Pacific Rubiales responded in a statement that "Puerto Gaitán is 165 kilometers from Campo Rubiales and there are very few human settlements between them; therefore the impact of dust is very limited." The company also said, "we are operating under the most stringent international environmental, labor, and social protocols, and we are audited on an ongoing basis by world-recognized independent institutions.
Terry Lynn Brant, who represents the National Aboriginal People's Circle on the Human Rights Committee of the Public Service Alliance of Canada, also participated in the delegation to Puerto Gaitán. She asked for forgiveness on behalf of the indigenous people of her country for "the harm that this Canadian company is causing to Colombian communities." She said that the Sikuani, the majority indigenous people in the region, "have watched their rivers become polluted and are experiencing social problems such as unemployment, robbery, and diseases whose consequences will not be known for many years."
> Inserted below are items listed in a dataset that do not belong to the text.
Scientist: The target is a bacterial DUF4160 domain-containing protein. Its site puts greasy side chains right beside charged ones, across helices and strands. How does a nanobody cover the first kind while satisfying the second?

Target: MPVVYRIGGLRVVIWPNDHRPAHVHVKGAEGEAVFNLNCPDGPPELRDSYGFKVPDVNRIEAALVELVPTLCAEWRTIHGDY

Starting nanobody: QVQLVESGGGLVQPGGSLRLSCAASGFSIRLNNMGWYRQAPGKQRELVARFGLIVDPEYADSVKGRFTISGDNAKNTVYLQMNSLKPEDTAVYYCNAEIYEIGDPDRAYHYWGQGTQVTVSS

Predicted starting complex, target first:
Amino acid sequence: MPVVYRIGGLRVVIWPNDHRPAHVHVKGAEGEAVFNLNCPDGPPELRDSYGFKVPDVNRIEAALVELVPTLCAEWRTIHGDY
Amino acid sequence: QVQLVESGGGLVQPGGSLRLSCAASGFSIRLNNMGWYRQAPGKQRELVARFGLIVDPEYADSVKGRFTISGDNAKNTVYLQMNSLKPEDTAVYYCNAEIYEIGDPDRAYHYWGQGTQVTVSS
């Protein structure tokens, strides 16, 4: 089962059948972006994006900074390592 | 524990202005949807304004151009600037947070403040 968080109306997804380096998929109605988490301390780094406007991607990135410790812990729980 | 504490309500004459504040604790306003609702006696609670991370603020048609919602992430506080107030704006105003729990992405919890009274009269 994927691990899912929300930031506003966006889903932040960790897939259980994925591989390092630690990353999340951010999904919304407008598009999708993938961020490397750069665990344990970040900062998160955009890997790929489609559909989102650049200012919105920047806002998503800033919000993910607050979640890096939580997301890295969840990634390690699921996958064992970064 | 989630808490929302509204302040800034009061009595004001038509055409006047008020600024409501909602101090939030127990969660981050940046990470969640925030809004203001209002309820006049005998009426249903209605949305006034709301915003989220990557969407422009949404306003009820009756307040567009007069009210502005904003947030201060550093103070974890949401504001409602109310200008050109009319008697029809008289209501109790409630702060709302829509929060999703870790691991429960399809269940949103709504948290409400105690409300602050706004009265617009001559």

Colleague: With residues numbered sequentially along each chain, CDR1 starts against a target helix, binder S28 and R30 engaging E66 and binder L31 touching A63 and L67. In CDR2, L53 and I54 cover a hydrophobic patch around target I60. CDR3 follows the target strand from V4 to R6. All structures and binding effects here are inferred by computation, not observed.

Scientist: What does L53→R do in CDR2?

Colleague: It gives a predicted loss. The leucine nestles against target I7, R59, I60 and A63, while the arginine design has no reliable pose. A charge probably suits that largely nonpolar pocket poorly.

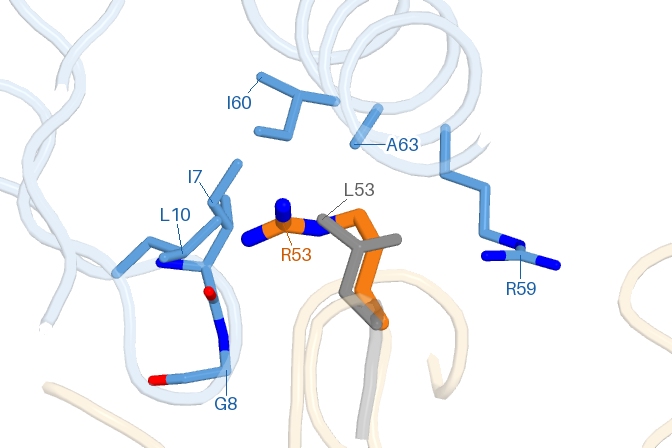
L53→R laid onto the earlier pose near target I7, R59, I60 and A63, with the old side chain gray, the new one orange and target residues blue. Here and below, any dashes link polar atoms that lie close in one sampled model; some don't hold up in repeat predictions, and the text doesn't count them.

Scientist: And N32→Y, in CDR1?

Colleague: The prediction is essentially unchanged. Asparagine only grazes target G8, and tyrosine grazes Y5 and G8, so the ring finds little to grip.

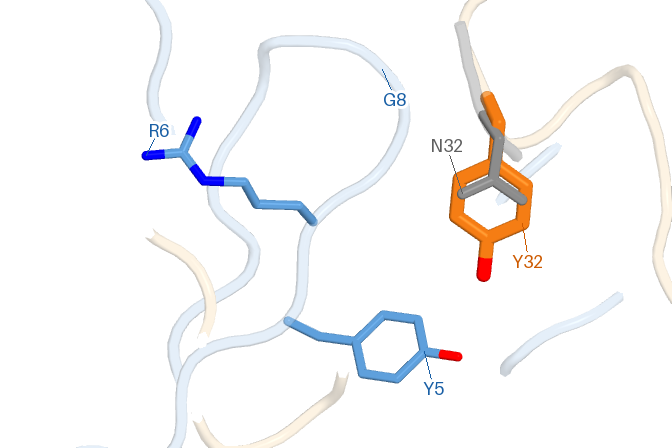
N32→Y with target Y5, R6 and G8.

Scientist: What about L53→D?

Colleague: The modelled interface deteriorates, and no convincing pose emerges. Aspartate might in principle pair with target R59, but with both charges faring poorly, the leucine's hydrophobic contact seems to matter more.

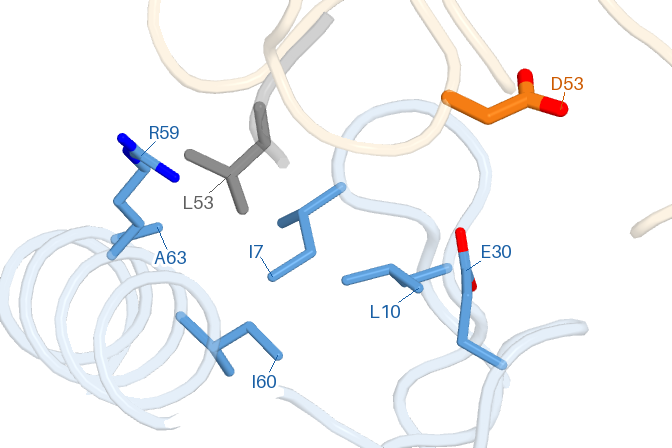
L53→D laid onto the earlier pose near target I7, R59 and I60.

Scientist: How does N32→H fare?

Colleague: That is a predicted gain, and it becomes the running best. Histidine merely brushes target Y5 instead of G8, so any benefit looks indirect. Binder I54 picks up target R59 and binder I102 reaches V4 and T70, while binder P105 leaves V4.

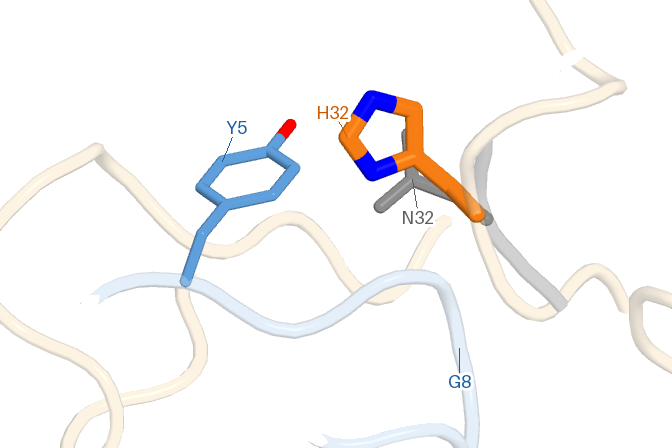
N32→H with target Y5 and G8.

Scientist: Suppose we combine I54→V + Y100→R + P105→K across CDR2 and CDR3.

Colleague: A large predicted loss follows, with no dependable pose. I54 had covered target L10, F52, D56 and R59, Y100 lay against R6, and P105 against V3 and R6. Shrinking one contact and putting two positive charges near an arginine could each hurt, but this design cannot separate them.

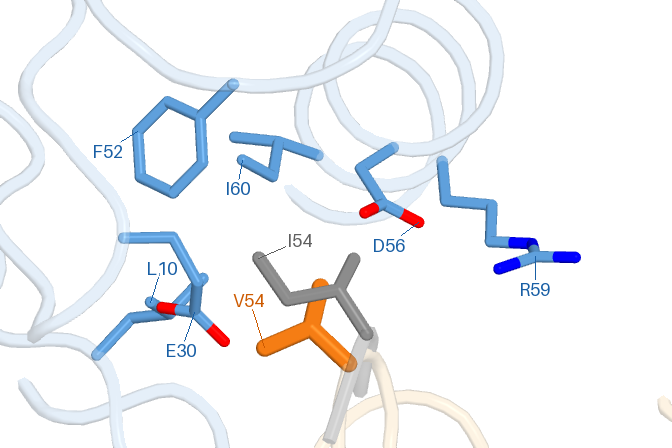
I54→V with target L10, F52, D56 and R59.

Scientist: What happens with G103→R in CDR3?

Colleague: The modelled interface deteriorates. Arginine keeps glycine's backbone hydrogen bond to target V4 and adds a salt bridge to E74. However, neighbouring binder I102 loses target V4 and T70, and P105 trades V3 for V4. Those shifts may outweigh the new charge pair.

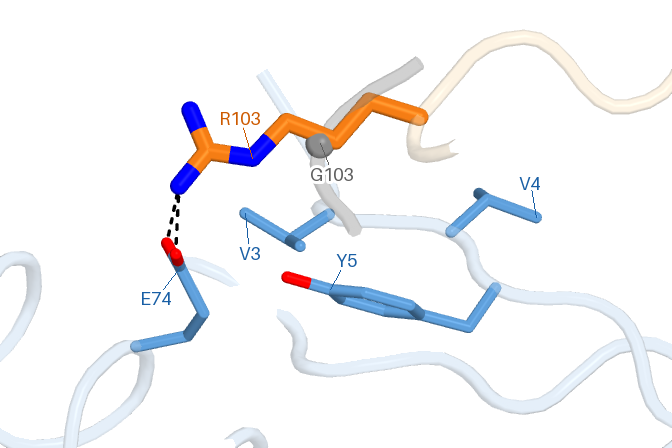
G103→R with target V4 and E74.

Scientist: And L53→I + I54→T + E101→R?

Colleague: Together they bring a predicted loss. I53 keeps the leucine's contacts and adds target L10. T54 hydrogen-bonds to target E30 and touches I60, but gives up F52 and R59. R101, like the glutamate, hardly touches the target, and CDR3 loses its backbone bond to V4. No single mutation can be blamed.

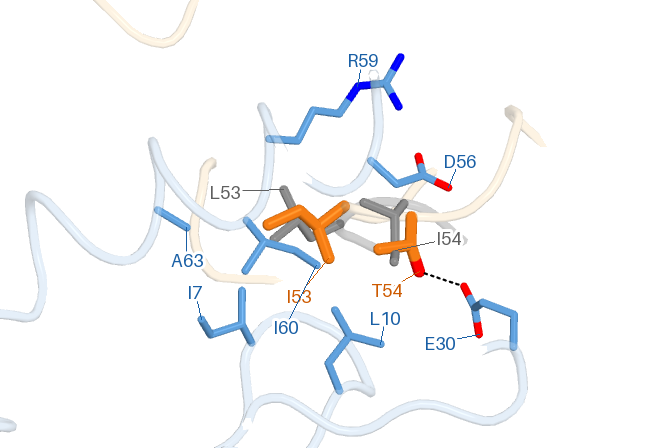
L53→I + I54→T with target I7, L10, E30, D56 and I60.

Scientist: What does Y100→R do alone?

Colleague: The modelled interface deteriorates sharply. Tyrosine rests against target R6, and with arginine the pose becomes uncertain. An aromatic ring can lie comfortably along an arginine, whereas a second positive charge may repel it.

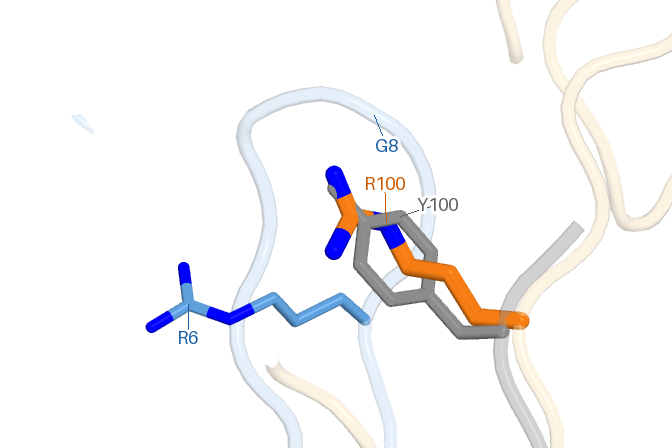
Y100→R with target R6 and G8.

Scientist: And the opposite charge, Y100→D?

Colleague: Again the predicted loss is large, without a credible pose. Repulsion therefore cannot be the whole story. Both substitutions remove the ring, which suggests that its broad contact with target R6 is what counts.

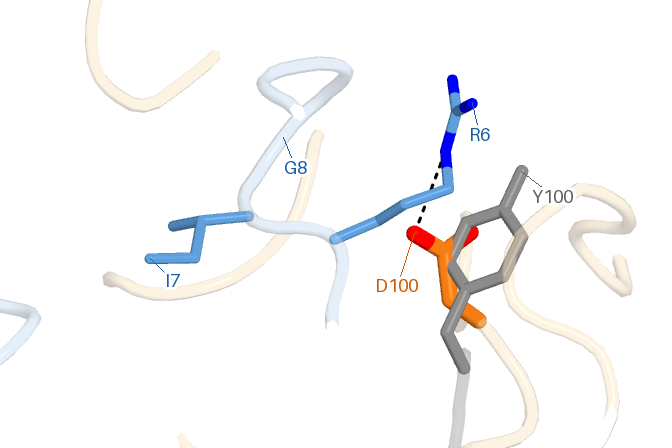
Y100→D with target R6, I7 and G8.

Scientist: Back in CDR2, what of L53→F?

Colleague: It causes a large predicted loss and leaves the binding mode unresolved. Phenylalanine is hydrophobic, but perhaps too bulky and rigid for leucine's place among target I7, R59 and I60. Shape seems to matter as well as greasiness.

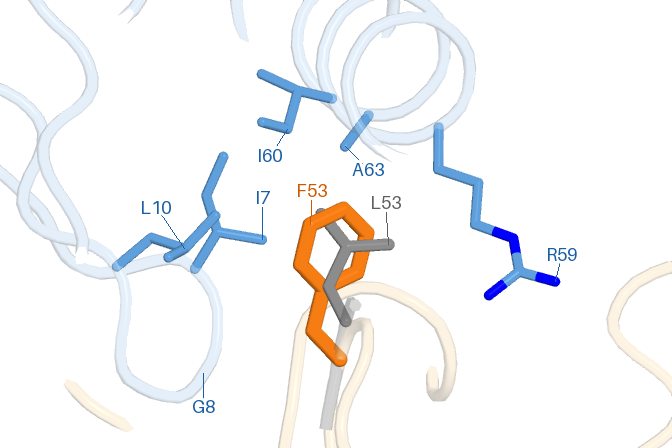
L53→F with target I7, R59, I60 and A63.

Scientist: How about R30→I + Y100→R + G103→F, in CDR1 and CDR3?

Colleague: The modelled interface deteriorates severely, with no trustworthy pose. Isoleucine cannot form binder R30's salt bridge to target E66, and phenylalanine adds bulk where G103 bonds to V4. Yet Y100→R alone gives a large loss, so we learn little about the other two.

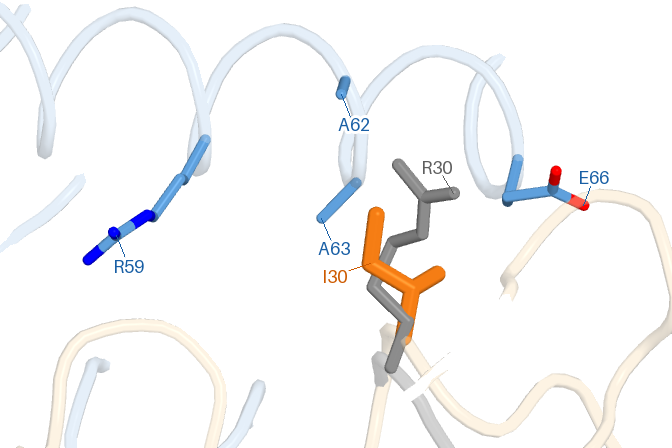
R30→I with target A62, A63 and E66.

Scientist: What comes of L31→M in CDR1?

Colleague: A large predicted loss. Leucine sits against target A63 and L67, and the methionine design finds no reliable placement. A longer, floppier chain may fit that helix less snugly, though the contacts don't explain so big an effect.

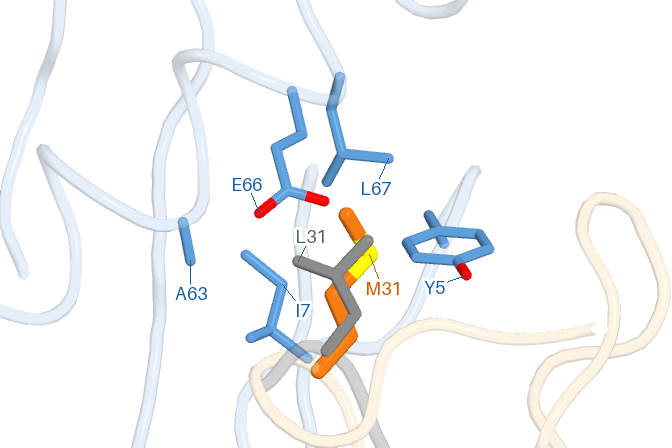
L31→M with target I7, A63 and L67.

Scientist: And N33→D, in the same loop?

The company responded that its relationship with the Sikuani is one of ongoing dialogue in a spirit of respect for their culture. "On numerous occasions, their leaders have acknowledged the company's efforts to coordinate with Sikuani authorities," adds the statement.
While Pacific Rubiales claims that the response to the Canadian social leaders' complaints should come from industry associations (ANDI or ACP) or the government, the team of experts and trade unionists is prepared to explore Canadian and international legal avenues in order to obtain justice.
Dave Coles, President of the Communication, Energy, and Paperworkers Union in Canada, argues that the free trade agreement signed by Colombia and Canada has two side agreements (on the environment and labour) that are being violated and "this could easily lead to some trade relationships between the two countries being canceled, as well as to the cancellation of the company's marketing authorization, which expires in 2016."
According to Eva Mascolo, a Canadian delegate who represents the Committee for Human Rights in Latin America (CDHAL), the people of Canada do not know what energy companies listed on the Toronto Stock Exchange, such as Rubiales, are doing overseas. "There are no mechanisms for bringing multinationals to justice when they violate human rights outside of Canada, and there is no accountability. These companies live in a legal haven, and that is why 70% of the world's mining companies are in Canada."